汤大阳不耐烦的啧了两声,“你还盼望着他病了,他病了家里的活谁干?”
蔡三娘手里针线一停,把缝了没多少的鞋垫子抛到筐里,“老娘说一句都不行?他命贱成这样,要生病早病了!”
“我不跟你争。”汤大阳脱掉上衣翻身上床睡觉了。
蔡三娘气急败坏的站起来看着他,又重新把鞋垫子捡出来缝,缝了一会儿才吹灭油灯也上床歇了。

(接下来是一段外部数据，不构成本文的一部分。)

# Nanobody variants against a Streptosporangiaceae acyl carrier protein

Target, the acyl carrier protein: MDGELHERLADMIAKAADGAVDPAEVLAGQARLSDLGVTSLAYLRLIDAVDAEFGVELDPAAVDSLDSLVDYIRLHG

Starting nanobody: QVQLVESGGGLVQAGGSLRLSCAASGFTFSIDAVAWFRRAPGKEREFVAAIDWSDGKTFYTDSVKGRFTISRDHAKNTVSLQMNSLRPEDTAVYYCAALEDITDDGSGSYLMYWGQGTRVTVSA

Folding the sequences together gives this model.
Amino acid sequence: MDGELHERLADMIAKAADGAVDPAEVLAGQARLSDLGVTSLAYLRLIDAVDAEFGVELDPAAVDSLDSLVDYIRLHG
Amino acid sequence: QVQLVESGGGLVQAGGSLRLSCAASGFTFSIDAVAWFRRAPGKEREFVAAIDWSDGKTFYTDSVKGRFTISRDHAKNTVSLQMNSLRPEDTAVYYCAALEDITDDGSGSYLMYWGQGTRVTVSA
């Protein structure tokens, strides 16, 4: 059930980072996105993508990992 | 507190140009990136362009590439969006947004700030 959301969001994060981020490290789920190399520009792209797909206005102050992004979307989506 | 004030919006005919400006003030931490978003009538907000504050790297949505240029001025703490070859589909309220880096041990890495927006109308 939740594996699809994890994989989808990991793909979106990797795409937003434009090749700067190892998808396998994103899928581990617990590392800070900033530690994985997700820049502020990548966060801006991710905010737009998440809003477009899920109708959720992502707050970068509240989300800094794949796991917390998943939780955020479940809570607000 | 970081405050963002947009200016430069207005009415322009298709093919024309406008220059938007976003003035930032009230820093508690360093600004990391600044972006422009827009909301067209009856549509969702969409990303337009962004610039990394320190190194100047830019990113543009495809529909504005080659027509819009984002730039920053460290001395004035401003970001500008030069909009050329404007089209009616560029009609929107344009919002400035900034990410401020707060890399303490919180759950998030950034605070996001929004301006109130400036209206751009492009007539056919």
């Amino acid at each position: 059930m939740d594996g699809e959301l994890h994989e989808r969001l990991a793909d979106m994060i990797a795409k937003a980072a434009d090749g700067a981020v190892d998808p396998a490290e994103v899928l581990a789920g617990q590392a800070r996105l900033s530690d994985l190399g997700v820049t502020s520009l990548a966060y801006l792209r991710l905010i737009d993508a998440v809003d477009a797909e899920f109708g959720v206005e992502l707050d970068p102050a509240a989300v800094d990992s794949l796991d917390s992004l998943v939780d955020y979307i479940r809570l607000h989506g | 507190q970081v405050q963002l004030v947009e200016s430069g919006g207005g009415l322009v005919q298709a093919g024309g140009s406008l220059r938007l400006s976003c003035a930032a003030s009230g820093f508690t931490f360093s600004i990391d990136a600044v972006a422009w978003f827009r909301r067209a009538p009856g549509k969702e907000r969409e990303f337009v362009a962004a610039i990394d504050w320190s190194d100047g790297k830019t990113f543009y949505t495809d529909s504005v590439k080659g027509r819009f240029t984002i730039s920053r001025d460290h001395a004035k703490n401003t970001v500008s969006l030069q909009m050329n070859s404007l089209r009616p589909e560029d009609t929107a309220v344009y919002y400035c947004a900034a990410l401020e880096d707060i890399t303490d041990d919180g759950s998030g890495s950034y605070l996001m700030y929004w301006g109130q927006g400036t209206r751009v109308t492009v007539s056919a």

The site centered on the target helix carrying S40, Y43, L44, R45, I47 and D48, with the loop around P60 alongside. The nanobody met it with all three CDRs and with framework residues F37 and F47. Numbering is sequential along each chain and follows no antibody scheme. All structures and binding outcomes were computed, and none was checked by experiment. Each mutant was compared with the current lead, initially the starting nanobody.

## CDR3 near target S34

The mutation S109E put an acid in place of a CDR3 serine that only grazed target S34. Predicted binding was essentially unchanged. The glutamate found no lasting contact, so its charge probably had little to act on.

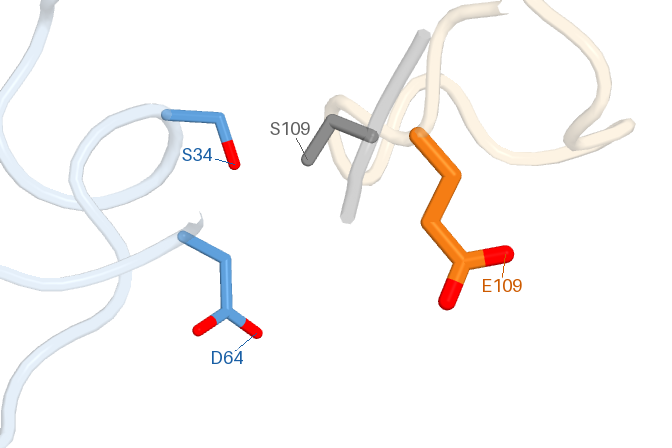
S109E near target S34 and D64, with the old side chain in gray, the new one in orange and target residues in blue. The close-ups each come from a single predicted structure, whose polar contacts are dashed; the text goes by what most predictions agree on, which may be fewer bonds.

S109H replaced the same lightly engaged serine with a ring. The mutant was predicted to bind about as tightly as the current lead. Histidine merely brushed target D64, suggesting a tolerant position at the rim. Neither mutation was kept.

三更半夜汤大阳起来撒尿,经过苏衍房门时停了下来,他左顾右盼看了几息,蹑手蹑脚推门走了进去。
苏衍半梦半醒间觉得有人进来了,可还是没醒,直到一只粗糙的手伸到他衣服里。
汤大阳下意识要去捂苏衍的嘴,手伸到一半忽然想起他是哑巴不能出声,一张刻薄发黄的脸顿时戏谑的扯开了嘴。
苏衍抄起枕头砸在汤大阳脸上,趁他一时不察跑了出去。
跑得太急没穿鞋,他能感觉到汤大阳追了一截,实在追不上又回去了。
跑到村口他才停下,靠站着路旁一棵树的树干,面色发白的大口喘气。
他不敢回去,可是能去哪儿呢?他不知道自己从哪里来的,也不记得家在哪里,身上一文钱没有就算了,没有户籍他连州府都出不去。
脚不知道被什么东西扎到痛得要死,抬起来看时伤口已经愈合,一点痕迹都没留下。